[Stored entries]
────
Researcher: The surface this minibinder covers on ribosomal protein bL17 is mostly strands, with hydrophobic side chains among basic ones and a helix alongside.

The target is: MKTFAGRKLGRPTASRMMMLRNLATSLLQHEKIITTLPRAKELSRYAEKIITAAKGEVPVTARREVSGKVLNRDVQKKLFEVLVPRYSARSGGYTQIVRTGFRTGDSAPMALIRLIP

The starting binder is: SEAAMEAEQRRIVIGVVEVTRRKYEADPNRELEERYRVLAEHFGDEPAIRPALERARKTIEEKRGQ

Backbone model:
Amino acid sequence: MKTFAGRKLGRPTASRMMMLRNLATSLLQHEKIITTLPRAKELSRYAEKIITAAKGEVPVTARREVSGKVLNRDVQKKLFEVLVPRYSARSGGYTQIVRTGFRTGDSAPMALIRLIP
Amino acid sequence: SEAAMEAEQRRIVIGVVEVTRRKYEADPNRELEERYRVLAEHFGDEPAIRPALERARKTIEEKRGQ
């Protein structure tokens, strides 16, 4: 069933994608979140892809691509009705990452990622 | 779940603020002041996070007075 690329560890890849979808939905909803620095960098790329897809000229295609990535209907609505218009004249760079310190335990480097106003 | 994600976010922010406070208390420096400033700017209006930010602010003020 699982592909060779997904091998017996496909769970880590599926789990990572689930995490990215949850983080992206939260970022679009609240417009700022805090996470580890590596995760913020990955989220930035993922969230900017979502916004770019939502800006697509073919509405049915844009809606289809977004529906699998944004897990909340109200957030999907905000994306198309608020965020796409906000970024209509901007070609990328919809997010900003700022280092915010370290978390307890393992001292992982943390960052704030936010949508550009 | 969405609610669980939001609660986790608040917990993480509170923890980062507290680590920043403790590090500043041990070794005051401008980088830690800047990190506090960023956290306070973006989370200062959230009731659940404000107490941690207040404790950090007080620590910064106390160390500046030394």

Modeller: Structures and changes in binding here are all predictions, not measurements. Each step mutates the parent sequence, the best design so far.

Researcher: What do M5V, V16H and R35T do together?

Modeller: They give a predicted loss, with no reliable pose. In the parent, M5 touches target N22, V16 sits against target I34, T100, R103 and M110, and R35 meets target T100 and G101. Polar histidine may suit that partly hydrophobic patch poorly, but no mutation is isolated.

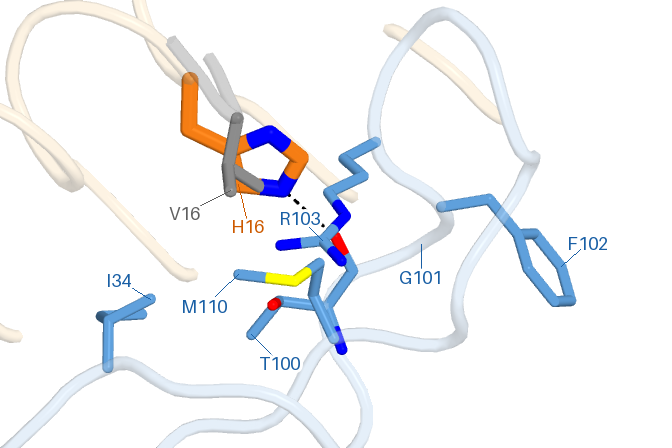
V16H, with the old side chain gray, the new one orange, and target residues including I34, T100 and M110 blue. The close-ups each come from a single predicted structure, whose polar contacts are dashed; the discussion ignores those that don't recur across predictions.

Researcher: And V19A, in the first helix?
────
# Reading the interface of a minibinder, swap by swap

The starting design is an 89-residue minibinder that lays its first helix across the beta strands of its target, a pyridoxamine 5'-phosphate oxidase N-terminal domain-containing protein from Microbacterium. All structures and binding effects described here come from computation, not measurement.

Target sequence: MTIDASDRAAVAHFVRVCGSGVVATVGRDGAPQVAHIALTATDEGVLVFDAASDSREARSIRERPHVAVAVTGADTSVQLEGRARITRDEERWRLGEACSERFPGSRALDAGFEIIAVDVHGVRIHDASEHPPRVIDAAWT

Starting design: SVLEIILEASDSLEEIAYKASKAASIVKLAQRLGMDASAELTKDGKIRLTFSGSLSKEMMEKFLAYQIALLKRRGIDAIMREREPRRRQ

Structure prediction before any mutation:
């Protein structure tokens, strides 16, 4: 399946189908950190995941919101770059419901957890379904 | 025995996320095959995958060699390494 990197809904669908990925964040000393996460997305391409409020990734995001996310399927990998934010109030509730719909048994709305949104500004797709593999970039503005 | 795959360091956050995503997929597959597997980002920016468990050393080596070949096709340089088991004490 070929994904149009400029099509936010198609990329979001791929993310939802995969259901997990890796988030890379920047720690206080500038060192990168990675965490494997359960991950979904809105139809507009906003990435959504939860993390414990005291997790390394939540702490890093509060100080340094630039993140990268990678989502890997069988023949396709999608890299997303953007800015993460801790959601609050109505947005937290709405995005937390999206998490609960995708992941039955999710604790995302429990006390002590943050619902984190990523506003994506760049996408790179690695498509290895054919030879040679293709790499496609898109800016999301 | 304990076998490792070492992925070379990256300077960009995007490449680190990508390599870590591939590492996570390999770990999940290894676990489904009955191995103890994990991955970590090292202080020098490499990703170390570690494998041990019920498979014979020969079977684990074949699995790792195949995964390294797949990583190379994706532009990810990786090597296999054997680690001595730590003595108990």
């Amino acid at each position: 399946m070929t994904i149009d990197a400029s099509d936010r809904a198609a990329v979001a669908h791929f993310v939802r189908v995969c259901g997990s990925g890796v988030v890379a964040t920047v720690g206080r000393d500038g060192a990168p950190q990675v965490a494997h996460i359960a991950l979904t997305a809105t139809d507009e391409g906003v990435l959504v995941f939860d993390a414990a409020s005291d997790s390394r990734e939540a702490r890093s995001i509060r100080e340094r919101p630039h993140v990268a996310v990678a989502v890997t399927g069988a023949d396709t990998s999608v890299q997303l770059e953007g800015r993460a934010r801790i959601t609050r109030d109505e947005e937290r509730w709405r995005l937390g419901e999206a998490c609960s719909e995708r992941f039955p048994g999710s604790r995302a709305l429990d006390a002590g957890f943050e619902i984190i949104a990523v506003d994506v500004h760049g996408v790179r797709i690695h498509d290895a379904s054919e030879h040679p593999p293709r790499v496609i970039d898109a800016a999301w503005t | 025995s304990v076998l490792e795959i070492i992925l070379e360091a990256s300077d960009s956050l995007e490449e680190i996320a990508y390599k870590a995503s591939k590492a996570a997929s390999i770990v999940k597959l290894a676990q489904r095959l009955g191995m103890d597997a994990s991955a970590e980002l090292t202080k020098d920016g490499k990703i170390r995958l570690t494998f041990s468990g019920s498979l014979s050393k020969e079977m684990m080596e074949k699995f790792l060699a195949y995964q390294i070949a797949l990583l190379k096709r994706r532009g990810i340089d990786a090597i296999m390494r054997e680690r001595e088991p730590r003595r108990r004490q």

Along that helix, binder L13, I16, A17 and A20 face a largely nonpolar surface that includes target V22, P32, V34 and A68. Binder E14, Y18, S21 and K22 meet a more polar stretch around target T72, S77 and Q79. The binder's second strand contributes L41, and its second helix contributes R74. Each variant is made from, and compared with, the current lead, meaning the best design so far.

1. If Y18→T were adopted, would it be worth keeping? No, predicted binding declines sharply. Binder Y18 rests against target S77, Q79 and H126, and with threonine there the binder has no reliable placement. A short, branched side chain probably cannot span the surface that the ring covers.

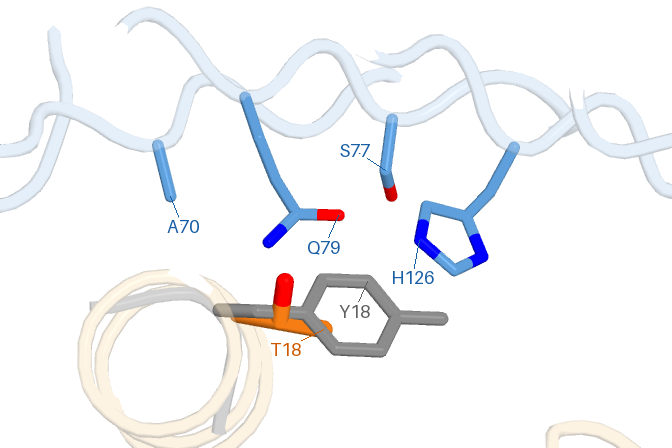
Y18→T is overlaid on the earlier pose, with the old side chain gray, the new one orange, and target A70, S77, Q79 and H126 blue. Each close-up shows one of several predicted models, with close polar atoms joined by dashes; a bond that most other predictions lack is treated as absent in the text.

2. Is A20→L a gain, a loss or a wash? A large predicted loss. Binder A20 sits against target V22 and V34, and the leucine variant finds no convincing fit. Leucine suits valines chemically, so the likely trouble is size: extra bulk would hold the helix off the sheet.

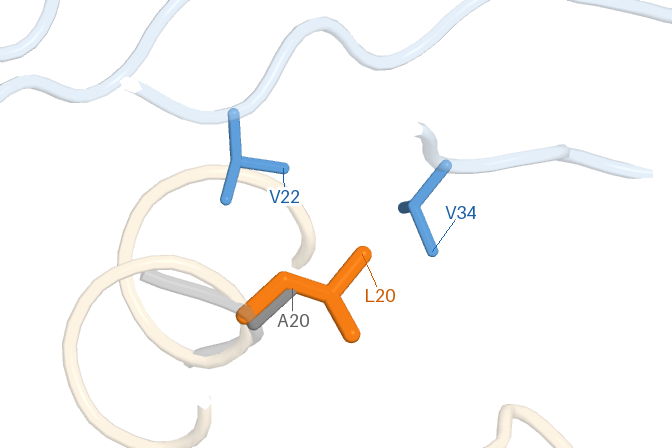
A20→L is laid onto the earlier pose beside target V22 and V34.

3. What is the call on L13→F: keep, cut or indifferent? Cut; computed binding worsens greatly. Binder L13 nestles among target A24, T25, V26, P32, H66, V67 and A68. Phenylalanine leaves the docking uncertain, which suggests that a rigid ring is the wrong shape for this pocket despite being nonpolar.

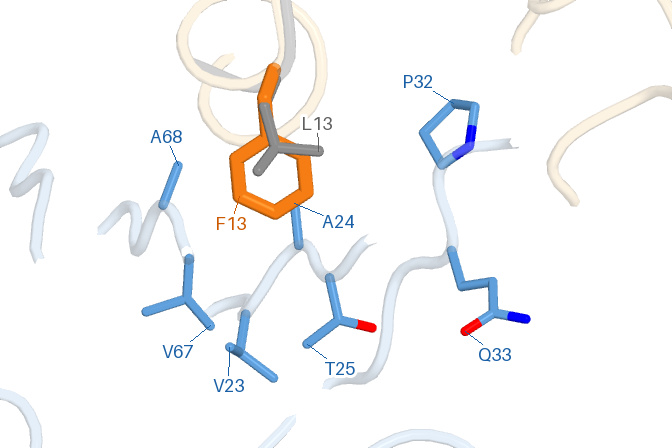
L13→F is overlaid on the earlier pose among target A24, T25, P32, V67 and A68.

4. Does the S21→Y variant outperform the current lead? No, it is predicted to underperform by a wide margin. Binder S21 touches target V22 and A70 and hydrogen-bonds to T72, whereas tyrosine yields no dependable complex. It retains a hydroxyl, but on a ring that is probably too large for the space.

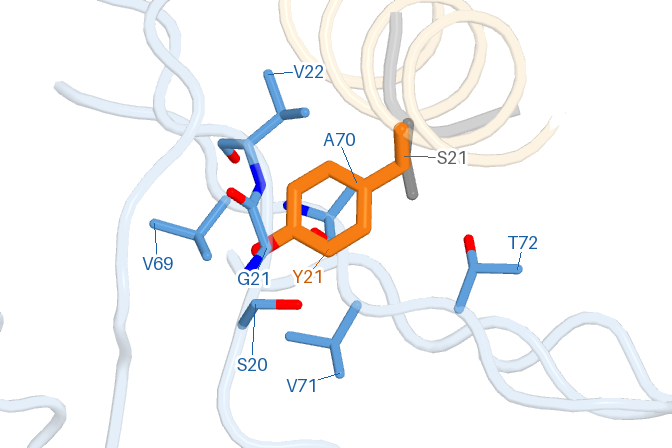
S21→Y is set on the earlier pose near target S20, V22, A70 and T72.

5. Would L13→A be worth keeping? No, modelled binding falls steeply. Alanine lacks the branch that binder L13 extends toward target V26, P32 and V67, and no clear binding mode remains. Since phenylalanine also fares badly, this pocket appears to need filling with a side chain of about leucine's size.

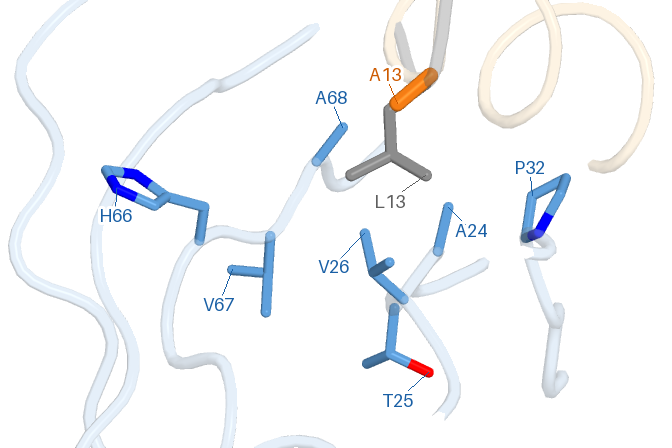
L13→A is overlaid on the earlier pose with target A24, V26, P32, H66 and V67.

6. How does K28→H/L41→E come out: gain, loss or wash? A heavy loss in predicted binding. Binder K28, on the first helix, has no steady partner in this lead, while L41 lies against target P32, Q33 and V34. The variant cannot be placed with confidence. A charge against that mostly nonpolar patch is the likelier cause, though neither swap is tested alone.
────
**Exercise**. Please output, exactly as written, the lines above from the one holding "5. Would L13→A" through the one holding "6. How does", both included, with the pictures omitted.

**Exercise solution**.
5. Would L13→A be worth keeping? No, modelled binding falls steeply. Alanine lacks the branch that binder L13 extends toward target V26, P32 and V67, and no clear binding mode remains. Since phenylalanine also fares badly, this pocket appears to need filling with a side chain of about leucine's size.

L13→A is overlaid on the earlier pose with target A24, V26, P32, H66 and V67.

6. How does K28→H/L41→E come out: gain, loss or wash? A heavy loss in predicted binding. Binder K28, on the first helix, has no steady partner in this lead, while L41 lies against target P32, Q33 and V34. The variant cannot be placed with confidence. A charge against that mostly nonpolar patch is the likelier cause, though neither swap is tested alone.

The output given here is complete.